When I lived in Georgia I never felt like spring had really arrived until Gillian's birthday (3/30), when the dogwoods in Marietta were at their peak. Occasionally, the dogwoods were fine but the weather wasn't cooperating. You see, I think it's hard to fully appreciate dogwoods in anything but bright sunlight. I did, however, appreciate this view from my driveway across the front lawn when the sun broke out from behind the clouds and caught the trees across the street. The picture was taken at the beginning of April 2004 after waiting several days for the sun to appear.
The picture above was taken in March of the following year. There was no concern about clouds, that's for sure. I guess this is about my favorite color combination - dogwood ivory and Carolina blue.
This one was taken on my patio, looking up into the pine woods behind the house. It looks a little busy - or a lot busy - and I don't think it's an especially good photograph. It's actually a failed attempt, a futile attempt, to catch an exhilarating phenomenon peculiar to dogwoods. Perhaps even, peculiar to my dogwoods. When the sun's shining just right and we're treated to a nice, cool zephyr, the large, floppy blossoms begin to shimmer in the breeze and transform themselves into a mob of ivory butterflies, fluttering at the edge of the yard. And that's - precisely - my favorite time of year.

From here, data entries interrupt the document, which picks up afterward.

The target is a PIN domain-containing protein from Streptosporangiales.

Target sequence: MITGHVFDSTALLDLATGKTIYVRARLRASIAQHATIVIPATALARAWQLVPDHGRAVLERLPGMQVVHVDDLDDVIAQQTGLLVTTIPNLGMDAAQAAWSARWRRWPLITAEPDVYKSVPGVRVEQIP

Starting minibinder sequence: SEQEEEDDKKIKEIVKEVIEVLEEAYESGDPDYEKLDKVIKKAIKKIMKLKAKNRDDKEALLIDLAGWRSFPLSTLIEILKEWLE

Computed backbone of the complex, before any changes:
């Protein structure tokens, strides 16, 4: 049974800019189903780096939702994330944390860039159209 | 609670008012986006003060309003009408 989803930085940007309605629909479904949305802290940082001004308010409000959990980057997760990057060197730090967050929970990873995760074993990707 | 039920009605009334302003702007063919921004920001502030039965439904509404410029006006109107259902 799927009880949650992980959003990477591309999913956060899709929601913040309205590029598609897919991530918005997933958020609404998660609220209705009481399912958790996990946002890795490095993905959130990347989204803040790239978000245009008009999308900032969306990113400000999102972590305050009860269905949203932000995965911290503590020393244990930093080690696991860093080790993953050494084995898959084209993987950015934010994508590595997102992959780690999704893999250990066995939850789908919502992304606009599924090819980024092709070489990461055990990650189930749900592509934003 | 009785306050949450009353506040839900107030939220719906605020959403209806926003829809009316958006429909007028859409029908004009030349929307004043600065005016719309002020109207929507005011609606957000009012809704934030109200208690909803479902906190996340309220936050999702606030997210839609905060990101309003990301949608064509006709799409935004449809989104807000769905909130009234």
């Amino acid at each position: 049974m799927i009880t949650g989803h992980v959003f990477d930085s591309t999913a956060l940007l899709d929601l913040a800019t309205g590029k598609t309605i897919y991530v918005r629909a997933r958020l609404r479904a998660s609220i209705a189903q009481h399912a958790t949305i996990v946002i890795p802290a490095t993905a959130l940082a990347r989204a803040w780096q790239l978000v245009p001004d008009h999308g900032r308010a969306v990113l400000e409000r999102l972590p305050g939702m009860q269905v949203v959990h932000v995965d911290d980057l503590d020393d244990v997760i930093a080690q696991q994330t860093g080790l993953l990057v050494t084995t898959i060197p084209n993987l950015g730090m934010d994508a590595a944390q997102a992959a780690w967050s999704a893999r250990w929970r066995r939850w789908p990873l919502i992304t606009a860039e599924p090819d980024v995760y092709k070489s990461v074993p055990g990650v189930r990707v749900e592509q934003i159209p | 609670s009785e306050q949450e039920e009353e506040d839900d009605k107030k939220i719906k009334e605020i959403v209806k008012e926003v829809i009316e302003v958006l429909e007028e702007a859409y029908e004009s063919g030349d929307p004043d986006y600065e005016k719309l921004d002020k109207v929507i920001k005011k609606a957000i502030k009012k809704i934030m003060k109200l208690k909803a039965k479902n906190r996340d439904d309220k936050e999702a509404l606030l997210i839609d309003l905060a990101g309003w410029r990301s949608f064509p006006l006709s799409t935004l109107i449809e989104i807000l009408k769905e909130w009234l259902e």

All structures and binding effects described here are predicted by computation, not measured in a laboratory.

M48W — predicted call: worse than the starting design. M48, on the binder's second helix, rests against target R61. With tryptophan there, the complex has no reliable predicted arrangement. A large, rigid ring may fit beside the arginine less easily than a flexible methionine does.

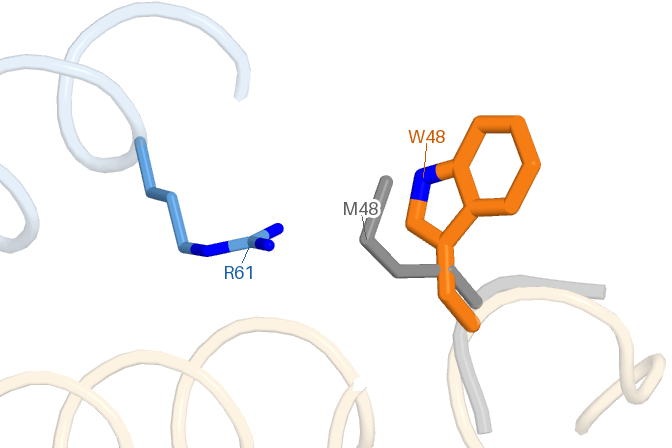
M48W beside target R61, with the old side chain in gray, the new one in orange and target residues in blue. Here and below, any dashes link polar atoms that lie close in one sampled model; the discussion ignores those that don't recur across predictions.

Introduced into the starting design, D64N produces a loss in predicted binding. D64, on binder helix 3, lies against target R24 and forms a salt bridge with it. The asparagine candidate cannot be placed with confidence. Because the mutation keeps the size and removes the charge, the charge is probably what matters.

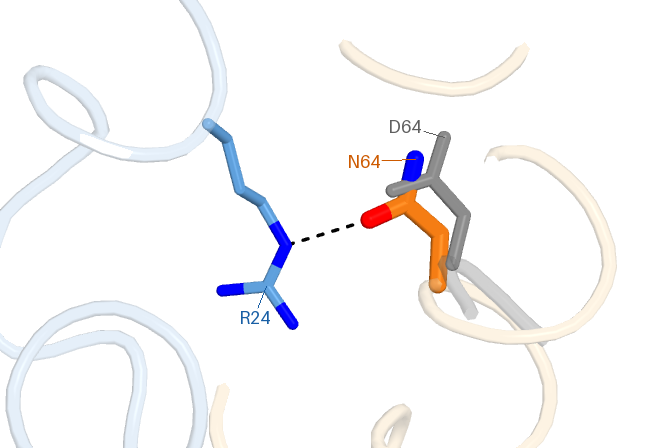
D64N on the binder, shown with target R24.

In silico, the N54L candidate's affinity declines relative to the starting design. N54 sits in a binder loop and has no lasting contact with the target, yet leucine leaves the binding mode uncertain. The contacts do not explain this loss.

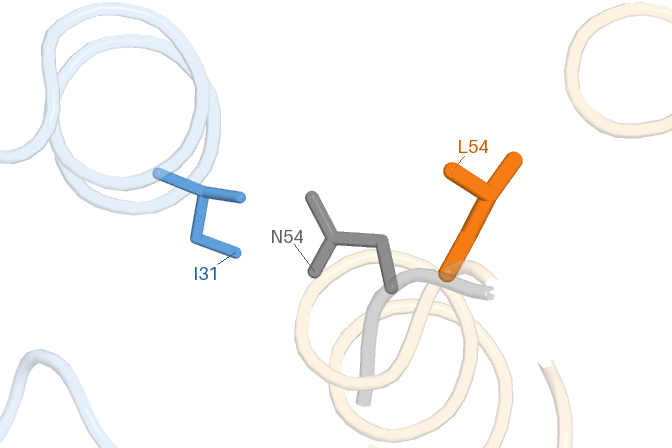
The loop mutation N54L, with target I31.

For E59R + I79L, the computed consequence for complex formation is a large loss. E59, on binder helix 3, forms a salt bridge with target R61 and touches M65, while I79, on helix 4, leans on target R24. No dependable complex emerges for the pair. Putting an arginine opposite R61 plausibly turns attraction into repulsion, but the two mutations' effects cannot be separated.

I guess I should have tried to catch it with a video camera. . .
Of course, I know there're other kinds of flowers besides dogwoods, and I have an appreciation for them as well, though deep down I suspect they're superfluous. These tiny little guys - not more than a quarter inch across - were alongside a trail at an overlook on the Blue Ridge Pkwy between Cherokee and Balsam Gap.

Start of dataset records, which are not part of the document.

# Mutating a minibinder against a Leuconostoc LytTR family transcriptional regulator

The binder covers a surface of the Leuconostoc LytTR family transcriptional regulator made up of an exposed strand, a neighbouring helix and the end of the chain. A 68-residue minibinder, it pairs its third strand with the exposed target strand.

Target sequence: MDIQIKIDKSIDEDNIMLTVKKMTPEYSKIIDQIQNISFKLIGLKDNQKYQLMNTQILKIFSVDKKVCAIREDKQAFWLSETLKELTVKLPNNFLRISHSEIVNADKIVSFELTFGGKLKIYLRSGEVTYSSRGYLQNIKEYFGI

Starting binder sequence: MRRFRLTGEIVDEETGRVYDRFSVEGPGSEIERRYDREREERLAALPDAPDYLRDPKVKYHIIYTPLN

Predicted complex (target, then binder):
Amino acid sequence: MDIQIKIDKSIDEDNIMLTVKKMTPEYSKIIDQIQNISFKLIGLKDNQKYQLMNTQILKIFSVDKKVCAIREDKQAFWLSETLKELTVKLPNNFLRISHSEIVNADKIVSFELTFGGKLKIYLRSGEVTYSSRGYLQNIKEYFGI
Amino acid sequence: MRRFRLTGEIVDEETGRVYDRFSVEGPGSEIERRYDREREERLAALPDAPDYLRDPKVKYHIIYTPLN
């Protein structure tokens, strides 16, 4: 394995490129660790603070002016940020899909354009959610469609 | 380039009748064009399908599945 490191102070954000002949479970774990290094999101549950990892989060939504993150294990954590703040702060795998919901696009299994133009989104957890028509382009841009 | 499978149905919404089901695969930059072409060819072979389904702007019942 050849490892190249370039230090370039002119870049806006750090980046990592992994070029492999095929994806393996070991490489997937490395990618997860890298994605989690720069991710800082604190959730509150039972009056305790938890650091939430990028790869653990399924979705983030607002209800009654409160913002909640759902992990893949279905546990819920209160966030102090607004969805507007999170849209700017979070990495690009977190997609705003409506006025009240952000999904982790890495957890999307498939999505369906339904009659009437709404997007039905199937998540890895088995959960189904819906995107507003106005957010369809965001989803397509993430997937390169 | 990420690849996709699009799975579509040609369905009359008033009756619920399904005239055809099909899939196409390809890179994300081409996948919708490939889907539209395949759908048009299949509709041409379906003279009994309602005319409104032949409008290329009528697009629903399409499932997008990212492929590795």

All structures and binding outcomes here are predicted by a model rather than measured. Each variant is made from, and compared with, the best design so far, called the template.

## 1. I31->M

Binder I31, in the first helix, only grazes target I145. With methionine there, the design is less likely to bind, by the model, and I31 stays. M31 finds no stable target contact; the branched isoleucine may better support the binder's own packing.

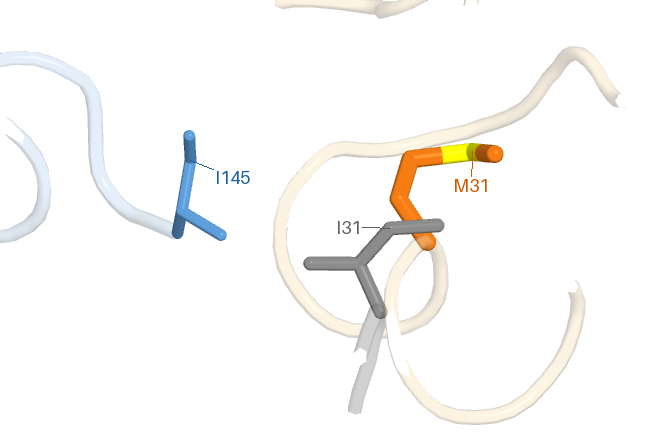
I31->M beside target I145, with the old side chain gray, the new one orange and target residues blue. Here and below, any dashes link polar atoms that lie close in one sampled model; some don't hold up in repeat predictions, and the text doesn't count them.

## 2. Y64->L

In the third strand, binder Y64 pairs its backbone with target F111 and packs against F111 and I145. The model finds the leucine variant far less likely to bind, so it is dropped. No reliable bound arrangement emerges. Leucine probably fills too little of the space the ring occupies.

My first trip to Asheville was in September of 1962 and I guess my first sojourn on the Blue Ridge Pkwy was that fall. In the ensuing 48 years I believe I've traveled every mile of the Parkway in North Carolina and a fair amount of the Skyline Drive in Virginia. I've often come around a curve and been surprised by an especially lovely vista, but never more so than in 2005 when I was approaching Mount Pisgah from the south enroute to Asheville. I'd probably driven that section of the Parkway 50 times or more over the years and never stopped at this overlook - I'd never before noticed anything out of the ordinary about it. But, getting on towards noon this day in May 2005, I was absolutely dazzled by Mother Nature.

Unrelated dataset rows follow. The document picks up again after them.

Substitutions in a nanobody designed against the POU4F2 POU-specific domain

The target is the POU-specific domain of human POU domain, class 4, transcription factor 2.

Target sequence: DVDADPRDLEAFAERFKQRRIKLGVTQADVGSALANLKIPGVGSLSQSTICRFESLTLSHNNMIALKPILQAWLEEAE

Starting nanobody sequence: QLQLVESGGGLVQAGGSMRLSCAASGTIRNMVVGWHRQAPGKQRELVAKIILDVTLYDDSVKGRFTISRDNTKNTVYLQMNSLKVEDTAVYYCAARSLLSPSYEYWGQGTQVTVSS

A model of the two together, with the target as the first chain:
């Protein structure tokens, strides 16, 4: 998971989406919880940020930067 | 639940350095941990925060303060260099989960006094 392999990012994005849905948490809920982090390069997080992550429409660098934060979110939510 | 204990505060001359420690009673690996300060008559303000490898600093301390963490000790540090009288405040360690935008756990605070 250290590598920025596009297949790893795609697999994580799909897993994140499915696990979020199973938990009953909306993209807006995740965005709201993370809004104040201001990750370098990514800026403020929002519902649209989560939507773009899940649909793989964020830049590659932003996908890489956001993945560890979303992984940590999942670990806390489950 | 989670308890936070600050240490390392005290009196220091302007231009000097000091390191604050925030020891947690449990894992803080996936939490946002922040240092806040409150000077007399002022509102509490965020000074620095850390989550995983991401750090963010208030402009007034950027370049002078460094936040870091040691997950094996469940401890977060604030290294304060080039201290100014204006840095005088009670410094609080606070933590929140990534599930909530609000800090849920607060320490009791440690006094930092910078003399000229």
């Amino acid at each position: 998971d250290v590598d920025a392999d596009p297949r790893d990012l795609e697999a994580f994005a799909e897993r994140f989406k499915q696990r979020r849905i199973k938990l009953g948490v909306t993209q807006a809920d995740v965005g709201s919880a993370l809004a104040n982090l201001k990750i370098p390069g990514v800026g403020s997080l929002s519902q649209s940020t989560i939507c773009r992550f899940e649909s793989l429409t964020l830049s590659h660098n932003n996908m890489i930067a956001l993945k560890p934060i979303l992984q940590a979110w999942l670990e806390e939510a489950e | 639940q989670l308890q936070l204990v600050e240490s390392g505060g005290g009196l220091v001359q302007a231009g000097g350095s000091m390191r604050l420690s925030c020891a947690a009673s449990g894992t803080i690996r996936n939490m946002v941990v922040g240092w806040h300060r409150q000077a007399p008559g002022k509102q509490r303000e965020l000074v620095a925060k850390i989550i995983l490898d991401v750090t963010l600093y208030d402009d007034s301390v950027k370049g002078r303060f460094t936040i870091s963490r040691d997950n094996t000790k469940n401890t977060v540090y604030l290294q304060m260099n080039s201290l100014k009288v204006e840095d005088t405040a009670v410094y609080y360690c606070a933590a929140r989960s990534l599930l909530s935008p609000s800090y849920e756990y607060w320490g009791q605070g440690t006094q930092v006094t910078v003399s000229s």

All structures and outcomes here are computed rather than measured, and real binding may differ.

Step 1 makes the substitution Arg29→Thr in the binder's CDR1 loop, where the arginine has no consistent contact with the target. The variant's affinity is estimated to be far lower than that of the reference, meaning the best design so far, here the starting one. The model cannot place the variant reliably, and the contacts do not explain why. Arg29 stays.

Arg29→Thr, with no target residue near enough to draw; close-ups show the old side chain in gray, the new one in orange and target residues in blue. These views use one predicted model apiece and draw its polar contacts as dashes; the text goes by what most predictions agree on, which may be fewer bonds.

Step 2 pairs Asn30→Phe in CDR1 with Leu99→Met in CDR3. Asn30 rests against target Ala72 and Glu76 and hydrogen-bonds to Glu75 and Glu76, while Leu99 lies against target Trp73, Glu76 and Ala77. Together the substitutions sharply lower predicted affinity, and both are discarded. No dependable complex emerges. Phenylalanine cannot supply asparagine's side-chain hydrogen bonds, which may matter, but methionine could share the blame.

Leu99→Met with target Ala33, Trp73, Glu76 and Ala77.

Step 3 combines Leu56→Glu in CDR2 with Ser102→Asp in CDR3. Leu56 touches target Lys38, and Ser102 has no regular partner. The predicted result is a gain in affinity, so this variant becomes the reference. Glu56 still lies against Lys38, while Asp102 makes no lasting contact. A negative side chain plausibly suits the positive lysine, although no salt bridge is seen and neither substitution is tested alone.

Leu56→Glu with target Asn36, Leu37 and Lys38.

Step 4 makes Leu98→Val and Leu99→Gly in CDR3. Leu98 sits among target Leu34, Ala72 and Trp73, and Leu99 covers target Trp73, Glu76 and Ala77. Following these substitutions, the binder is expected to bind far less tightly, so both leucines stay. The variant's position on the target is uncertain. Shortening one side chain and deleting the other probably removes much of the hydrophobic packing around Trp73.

The area is known as Graveyard Fields. At the trailhead originating at this overlook, the Park Service has provided a sign describing how the area got its name:
"A natural disaster occurred here 500 to 1000 years ago. A tremendous "wind-blow" uprooted the spruce forest. Through the years the old root stumps and trees rotted, leaving only dirt mounds. These odd mounds gave the appearance of a graveyard, and the area became known as Graveyard Fields. The forest eventually recovered, only to be destroyed by a catastrophic fire in 1925. This fire consumed the entire spruce-fir forest and the ancient mounds. The forest again is slowly recovering. The 1925 fire burned deeply, destroying the soil's nutrients. Blackberry briers and other small plants have taken hold, adding decaying vegetation to the earth each season, gradually enriching the soil. With time, this process will establish larger plants and trees. A spruce-fir forest might once again flourish in Graveyard Fields."
I've looked high and low on the Internet for pictures of Graveyard Fields that show it in its full glory. There are a few very nice pictures of the area in the autumn when the color peaks, but I haven't come across anything that even remotely suggests what I saw when I came around that curve five years ago this spring. That's especially surprising since parking at the overlook was overflowing the day I stopped.